*Exercise prompt*
Search the material for the string "domain" and copy each line where it occurs.
------------------------------------------------------------
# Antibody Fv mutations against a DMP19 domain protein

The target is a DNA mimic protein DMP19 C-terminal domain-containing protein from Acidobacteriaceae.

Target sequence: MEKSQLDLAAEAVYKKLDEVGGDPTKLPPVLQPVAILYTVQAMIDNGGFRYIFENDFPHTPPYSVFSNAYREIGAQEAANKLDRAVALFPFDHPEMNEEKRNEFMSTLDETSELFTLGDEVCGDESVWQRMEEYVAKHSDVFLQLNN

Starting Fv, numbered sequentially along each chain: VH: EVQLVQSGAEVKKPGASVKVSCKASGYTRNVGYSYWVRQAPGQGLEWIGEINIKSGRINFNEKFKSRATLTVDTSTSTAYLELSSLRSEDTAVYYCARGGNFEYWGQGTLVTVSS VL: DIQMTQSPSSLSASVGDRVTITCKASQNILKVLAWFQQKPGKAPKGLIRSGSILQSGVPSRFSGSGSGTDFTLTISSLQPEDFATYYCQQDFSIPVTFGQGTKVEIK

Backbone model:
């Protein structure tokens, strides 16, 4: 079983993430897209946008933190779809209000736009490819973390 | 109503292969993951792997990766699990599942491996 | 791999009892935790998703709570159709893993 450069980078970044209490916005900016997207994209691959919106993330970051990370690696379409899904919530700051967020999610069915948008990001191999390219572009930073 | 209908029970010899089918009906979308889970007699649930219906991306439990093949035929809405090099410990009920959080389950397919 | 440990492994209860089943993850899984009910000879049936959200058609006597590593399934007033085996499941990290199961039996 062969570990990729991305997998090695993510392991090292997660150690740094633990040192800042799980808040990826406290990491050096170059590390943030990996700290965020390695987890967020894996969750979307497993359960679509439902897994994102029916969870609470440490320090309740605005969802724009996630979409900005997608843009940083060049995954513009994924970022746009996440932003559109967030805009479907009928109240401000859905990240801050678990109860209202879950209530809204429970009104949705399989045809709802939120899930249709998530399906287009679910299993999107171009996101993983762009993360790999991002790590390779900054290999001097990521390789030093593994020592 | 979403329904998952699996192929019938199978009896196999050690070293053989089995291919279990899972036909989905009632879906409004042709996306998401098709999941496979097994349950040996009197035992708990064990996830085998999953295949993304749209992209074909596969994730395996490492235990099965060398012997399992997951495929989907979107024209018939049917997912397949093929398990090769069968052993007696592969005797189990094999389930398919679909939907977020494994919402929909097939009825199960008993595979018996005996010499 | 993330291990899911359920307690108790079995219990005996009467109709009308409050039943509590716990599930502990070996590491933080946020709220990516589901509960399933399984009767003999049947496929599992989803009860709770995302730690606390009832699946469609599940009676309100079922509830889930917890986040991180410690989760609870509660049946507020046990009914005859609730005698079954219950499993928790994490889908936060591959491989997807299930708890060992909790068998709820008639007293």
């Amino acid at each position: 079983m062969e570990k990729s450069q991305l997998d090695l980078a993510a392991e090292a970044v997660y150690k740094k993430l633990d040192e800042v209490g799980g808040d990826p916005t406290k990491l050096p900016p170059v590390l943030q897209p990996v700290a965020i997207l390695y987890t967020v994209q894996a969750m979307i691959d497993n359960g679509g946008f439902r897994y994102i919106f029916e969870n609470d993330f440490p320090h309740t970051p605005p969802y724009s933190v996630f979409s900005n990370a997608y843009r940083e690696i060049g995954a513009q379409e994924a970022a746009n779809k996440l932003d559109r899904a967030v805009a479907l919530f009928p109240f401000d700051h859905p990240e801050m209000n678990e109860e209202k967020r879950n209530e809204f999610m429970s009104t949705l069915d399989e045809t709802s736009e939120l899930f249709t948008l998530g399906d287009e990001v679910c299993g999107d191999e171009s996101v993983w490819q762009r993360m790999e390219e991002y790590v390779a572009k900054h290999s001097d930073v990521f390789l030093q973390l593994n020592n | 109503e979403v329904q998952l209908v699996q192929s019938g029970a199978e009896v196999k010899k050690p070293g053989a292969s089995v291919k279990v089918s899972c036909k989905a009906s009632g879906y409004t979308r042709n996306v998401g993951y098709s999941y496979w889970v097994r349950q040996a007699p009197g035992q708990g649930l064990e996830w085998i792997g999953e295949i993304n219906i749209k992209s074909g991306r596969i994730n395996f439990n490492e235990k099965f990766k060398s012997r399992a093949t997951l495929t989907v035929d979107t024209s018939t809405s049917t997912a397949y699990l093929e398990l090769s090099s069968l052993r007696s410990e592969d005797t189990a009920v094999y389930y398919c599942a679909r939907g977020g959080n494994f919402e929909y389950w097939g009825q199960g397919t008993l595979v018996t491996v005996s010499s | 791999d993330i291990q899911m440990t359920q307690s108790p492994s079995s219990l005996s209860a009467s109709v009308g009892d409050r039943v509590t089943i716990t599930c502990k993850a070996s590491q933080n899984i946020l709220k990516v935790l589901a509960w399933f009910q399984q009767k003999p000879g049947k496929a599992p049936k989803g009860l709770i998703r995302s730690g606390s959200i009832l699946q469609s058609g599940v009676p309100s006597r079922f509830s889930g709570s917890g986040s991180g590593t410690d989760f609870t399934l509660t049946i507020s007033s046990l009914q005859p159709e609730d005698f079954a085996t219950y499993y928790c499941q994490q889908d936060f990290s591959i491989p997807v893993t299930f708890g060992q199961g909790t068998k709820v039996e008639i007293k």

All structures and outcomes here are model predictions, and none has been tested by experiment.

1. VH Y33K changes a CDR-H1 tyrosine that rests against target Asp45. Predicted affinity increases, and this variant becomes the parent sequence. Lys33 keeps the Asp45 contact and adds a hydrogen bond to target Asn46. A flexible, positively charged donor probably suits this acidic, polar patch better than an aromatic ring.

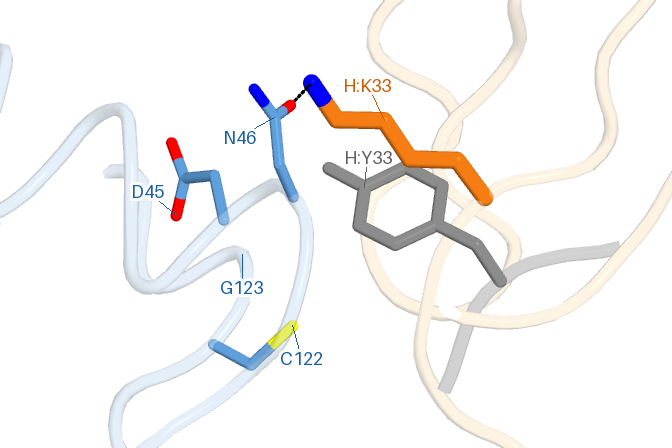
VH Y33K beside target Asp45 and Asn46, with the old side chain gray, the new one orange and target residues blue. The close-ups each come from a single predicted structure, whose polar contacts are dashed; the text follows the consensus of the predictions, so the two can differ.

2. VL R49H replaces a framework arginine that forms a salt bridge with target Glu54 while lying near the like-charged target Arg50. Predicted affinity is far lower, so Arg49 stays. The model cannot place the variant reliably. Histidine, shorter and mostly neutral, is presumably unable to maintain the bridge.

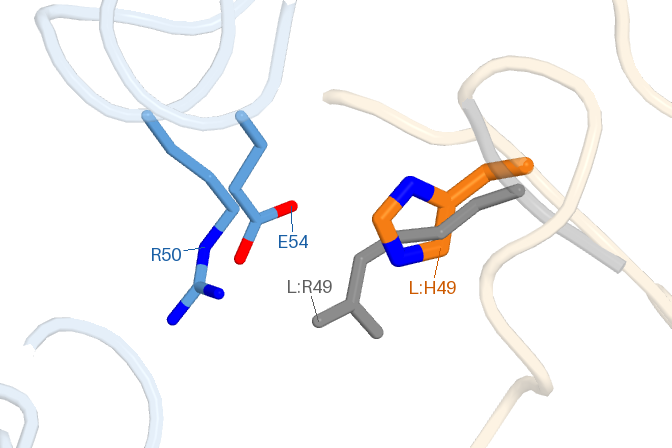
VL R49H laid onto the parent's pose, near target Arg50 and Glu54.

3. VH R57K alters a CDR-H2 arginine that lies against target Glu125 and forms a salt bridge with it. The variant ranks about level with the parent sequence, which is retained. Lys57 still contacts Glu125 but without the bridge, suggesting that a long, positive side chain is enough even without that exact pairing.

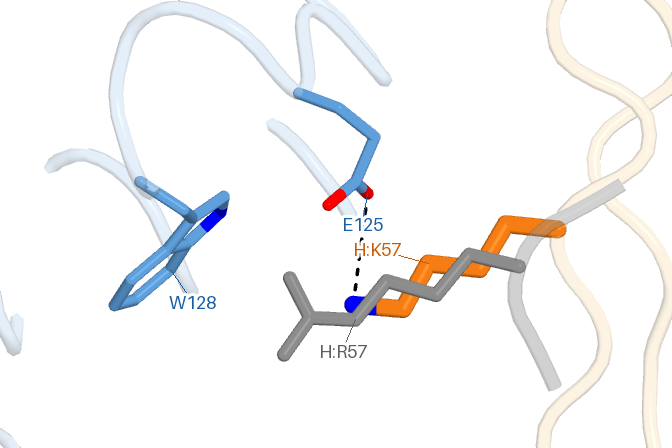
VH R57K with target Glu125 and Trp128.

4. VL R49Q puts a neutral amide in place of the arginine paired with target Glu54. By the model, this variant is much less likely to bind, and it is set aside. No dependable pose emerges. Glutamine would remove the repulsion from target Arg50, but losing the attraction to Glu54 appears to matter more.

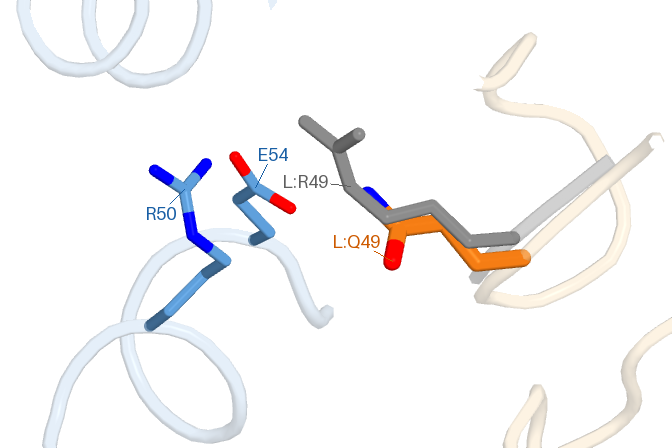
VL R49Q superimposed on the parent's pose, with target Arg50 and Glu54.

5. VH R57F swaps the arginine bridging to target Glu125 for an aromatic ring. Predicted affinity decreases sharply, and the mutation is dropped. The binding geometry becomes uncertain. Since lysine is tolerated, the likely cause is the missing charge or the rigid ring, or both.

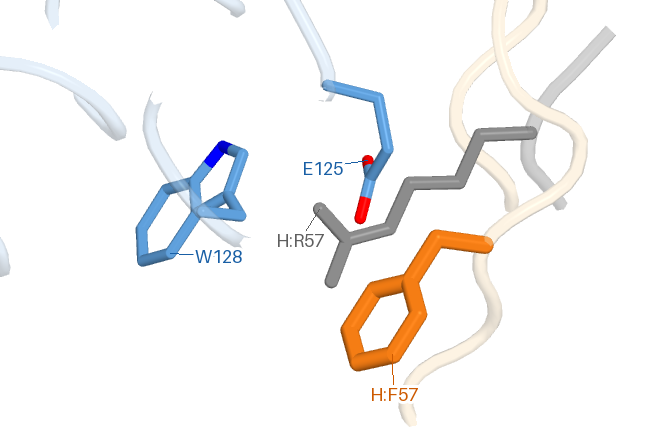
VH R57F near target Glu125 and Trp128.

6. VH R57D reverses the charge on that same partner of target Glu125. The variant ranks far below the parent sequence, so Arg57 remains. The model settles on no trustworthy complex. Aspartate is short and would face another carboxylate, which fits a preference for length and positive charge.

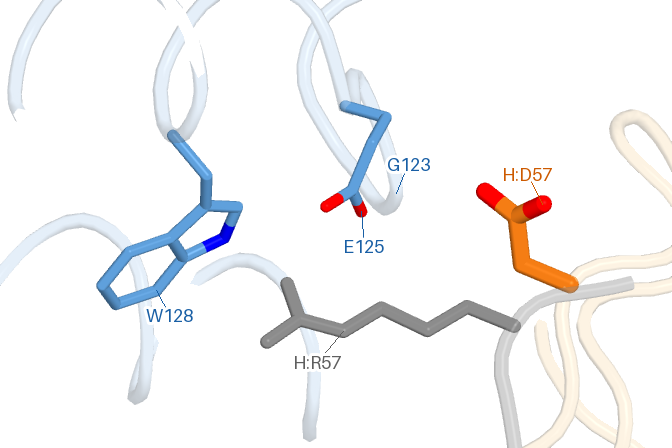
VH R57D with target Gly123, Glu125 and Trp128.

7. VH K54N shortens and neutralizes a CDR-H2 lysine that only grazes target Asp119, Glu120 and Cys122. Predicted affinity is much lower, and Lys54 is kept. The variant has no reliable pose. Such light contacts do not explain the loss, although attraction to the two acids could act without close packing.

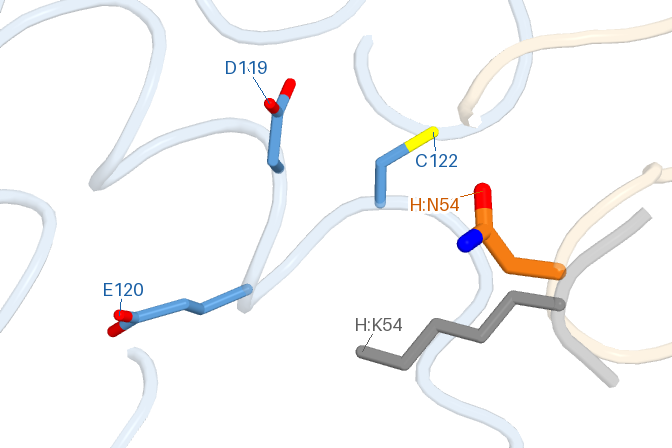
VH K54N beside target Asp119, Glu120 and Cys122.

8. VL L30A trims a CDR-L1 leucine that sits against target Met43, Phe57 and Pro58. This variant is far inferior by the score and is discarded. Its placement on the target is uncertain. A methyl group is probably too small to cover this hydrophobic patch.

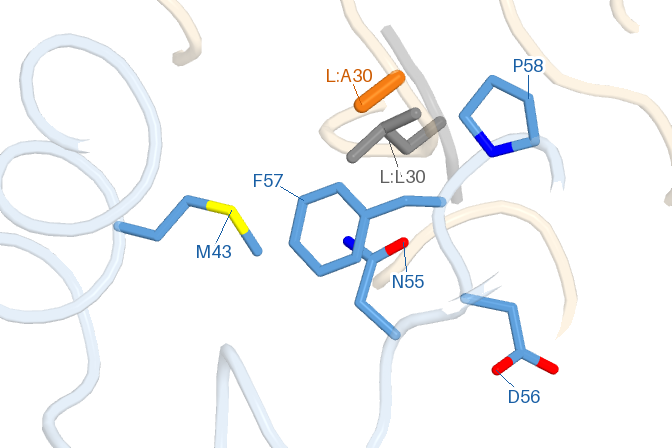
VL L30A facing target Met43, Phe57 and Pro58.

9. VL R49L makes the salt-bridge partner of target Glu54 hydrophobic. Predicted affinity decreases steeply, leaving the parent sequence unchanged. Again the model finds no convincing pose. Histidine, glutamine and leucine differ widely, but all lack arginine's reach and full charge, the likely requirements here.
------------------------------------------------------------
*Result for this task*
# Antibody Fv mutations against a DMP19 domain protein
The target is a DNA mimic protein DMP19 C-terminal domain-containing protein from Acidobacteriaceae.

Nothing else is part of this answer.